Many thanks in advance.
Flo
Traveller
10724 comments
Hi!
Your Interrail pass serves as your ticket for all trains of the participating companies. As the national railways do all participate you dont have to worry about train operating companies - there are just a small number of private companies not accepting Interrail and it is unlikely that you will need such trains during your trip.
Some trains require additional seat reservations to board them, you find a list here: [u]https://rail.cc/en/interrail-train-reservation[/u]
Please just ask if anything is unclear, we try to explain everything you need to know. ;)

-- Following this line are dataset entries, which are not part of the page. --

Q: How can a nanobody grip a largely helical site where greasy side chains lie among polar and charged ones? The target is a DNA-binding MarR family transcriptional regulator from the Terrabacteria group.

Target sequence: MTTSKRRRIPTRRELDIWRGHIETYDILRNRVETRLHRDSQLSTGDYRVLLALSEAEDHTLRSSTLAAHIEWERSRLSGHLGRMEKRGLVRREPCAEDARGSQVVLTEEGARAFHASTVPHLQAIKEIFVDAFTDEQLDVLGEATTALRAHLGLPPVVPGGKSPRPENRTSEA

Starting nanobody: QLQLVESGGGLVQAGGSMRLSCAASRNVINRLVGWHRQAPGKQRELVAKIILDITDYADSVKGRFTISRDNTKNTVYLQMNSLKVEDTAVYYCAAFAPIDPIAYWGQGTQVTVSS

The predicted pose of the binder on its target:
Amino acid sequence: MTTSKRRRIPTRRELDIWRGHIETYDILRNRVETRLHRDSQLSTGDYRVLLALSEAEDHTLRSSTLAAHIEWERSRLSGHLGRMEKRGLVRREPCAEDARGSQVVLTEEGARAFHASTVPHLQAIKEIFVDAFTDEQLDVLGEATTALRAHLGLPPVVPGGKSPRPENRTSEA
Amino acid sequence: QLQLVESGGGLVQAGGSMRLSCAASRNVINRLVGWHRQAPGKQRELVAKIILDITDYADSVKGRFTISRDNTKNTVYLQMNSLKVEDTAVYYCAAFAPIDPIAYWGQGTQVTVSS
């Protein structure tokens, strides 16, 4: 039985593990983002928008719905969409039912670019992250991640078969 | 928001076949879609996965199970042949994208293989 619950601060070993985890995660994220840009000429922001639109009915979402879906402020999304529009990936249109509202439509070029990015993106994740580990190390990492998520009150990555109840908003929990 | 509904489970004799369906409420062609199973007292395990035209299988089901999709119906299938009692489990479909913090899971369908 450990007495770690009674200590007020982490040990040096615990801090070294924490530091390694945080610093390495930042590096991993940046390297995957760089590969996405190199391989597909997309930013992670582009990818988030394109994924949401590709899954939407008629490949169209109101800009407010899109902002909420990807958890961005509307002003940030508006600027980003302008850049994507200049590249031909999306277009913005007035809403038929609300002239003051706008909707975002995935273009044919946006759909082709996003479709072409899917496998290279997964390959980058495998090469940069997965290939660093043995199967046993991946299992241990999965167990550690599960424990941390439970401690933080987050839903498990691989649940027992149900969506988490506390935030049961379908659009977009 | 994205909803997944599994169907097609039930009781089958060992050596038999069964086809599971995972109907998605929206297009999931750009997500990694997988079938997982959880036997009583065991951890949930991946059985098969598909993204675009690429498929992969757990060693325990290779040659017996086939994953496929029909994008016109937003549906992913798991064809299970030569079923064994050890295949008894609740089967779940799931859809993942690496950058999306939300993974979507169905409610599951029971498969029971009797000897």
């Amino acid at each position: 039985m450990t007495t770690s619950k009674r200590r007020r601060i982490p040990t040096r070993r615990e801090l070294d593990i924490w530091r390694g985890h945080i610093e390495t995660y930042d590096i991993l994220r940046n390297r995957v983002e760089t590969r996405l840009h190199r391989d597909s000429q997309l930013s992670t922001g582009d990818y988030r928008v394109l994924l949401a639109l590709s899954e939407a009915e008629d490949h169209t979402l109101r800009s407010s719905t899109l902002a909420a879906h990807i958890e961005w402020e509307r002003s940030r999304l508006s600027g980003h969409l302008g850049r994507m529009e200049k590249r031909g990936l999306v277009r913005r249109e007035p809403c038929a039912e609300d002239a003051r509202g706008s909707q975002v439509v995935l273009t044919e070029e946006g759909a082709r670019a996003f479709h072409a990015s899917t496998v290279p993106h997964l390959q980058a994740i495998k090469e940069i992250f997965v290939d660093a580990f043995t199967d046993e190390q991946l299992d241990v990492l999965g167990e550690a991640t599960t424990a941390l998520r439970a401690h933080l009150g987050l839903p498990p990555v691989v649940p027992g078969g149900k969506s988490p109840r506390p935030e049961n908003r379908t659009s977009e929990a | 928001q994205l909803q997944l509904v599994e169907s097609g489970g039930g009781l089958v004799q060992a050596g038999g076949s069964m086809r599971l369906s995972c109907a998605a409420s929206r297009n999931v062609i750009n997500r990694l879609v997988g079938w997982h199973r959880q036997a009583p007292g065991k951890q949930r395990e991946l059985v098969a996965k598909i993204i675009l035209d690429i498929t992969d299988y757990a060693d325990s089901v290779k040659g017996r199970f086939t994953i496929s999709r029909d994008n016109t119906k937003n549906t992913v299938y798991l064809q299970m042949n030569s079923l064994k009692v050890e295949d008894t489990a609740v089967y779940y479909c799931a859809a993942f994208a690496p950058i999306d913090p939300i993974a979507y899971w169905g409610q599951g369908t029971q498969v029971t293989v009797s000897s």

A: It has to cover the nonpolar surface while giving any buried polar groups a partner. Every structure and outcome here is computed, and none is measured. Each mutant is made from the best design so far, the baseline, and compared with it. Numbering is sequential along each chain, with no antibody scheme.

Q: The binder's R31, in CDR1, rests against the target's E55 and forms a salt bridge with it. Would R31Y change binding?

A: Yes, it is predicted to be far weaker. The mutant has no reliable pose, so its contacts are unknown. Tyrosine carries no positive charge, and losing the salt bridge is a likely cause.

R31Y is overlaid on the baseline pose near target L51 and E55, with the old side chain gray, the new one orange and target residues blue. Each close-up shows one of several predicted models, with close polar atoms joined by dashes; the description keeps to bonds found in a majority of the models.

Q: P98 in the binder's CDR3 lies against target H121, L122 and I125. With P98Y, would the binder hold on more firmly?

We are official partners of interrail.eu - to support the free information and the forum on railcc, please be fair and buy your official Interrail pass via our railcc partner link: [ux]https://rail.shop/interrail[/ux]
Thank you! :)
Flo 8)
OliveGreen94
Traveller
1 comments
Thank you for your quick answer Flo!
Do I therefore book the train I want to take on the providers website a few days before I travel or do I just turn up at the station on the day and present my pass to get a ticket?
Apologies for all the questions!
Flo
Traveller
10724 comments
Looking at your route, you arent going to need many reservations.
From France to Belgium, avoid the expensive Thalys and travel via Lille instead, using regional trains. If you want, take a TGV to Lille - reservations for France are available online via [ux]https://rail.shop/sncf/reservation/[/ux]
Within Belgium, no reservations are needed, in fact for domestic services reservations arent even possible.
From Belgium to the Netherlands, avoid the Thalys again, read here: [u]https://rail.cc/blog/amsterdam-brussels-train/[/u]
Within the Netherlands the same applies as for Belgium. On the remainder of the trip you wont encounter trains with compulsory reservation again.
If you would like to make a seat reservation anyway, just go to a station; there it is also possible to buy reservations to and within other countries.